For statement (a), calculate the pH of a \(1.0 \times 10^{-8} \mathrm{M}\) \(\mathrm{HCl}\) solution. Since the concentration is very low, we must consider the ionization of water. The ionic product of water \(\mathrm{K}_w\) is \(1.0 \times 10^{-14}\). In neutral water, \([\mathrm{H}^+] = [\mathrm{OH}^-] = 1.0 \times 10^{-7} \mathrm{M}\). Hence, the actual \([\mathrm{H}^+]\) will be \(1.0 \times 10^{-7} \mathrm{M} + 1.0 \times 10^{-8} \mathrm{M}\). Calculate the pH now: \[\mathrm{pH} = -\log_{10}(1.0 \times 10^{-7} + 1.0 \times 10^{-8})\] The pH is actually slightly less than 7, so this statement is incorrect.

The conjugate base of an acid is formed by removing a proton \((\mathrm{H}^+)\) from the acid. \(\mathrm{H}_{2} \mathrm{PO}_{4}^{-}\) is the given acid, so its conjugate base will be \(\mathrm{HPO}_{4}^{2-}\). Since removing a proton reduces the charge by 1, this is correct.

Consider the effect of temperature on the autoprotolysis constant \(\mathrm{K}_w\) of water. The reaction \(2 \mathrm{H}_2\mathrm{O} \leftrightarrow \mathrm{H}_3\mathrm{O}^+ + \mathrm{OH}^-\) is endothermic.

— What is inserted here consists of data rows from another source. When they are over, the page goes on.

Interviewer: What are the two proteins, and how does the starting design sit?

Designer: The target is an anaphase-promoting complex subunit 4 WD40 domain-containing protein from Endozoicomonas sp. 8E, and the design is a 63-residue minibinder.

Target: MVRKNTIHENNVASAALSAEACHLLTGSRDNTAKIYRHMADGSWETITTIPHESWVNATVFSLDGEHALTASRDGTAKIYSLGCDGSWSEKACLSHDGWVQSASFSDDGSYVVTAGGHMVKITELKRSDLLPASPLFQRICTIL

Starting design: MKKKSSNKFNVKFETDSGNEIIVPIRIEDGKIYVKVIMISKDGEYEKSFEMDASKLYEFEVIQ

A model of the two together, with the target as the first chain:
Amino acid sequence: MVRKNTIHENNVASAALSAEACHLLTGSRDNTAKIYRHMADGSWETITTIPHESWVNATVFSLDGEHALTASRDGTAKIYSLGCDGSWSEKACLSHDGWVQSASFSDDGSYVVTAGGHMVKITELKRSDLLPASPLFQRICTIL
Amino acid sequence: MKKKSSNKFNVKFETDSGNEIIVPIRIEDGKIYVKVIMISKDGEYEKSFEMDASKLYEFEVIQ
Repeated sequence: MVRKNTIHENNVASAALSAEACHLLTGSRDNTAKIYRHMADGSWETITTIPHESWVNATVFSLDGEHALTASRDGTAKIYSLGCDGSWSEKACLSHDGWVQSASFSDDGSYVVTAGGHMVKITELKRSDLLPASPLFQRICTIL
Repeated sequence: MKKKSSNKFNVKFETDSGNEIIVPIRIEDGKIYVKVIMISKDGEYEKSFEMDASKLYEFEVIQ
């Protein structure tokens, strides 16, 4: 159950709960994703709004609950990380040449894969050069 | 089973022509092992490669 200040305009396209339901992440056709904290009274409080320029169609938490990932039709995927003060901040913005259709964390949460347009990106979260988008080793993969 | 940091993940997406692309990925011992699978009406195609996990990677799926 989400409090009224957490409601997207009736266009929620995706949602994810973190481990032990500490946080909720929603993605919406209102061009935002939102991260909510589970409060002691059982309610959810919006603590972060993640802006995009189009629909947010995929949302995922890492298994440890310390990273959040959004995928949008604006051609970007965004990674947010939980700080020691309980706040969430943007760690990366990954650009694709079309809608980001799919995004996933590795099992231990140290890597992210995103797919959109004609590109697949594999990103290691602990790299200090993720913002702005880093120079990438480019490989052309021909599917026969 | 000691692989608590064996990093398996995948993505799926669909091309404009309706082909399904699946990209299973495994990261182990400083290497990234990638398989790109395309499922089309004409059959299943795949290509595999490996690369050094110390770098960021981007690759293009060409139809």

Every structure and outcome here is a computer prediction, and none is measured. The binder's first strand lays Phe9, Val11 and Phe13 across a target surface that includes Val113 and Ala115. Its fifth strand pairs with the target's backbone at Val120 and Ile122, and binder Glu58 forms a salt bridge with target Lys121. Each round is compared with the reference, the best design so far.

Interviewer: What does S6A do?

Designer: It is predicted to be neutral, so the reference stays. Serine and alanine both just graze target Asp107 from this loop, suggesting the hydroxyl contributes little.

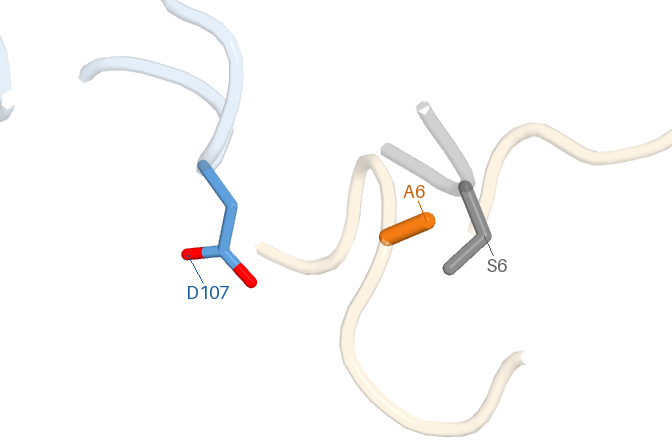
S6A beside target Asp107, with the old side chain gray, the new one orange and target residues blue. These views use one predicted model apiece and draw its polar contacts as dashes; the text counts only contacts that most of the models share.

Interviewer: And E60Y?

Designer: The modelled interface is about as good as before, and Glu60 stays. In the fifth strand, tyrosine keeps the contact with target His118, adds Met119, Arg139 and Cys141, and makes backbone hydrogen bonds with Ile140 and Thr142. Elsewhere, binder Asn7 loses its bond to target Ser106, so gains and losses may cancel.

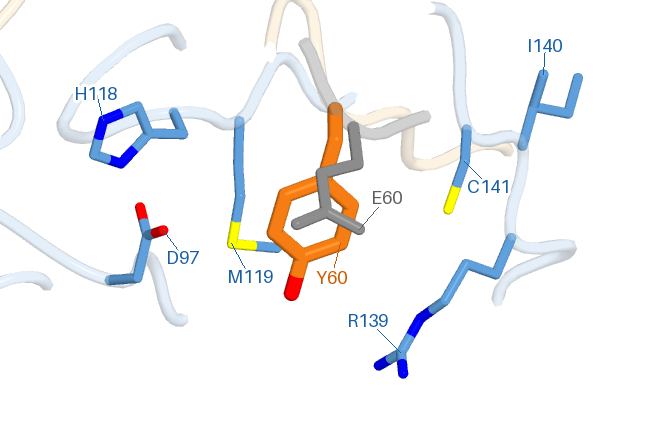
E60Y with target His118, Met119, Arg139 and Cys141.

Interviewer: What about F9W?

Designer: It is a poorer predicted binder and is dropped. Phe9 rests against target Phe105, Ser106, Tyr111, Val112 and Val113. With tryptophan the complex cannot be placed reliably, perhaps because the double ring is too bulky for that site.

Raising the temperature shifts the equilibrium to produce more \(\mathrm{H}_3\mathrm{O}^+\) and \(\mathrm{OH}^-\), therefore increasing \(\mathrm{K}_w\). Thus, this statement is correct.

At the half-neutralization point in a titration of a weak monoprotic acid with a strong base, the concentration of the acid is equal to the concentration of its conjugate base. Hence, \([\mathrm{HA}] = [\mathrm{A}^-]\), leading to the equation \(\mathrm{pH} = \mathrm{pK}_a\), not \(\mathrm{pH} = (1/2)\mathrm{pK}_a\). This makes statement (d) incorrect.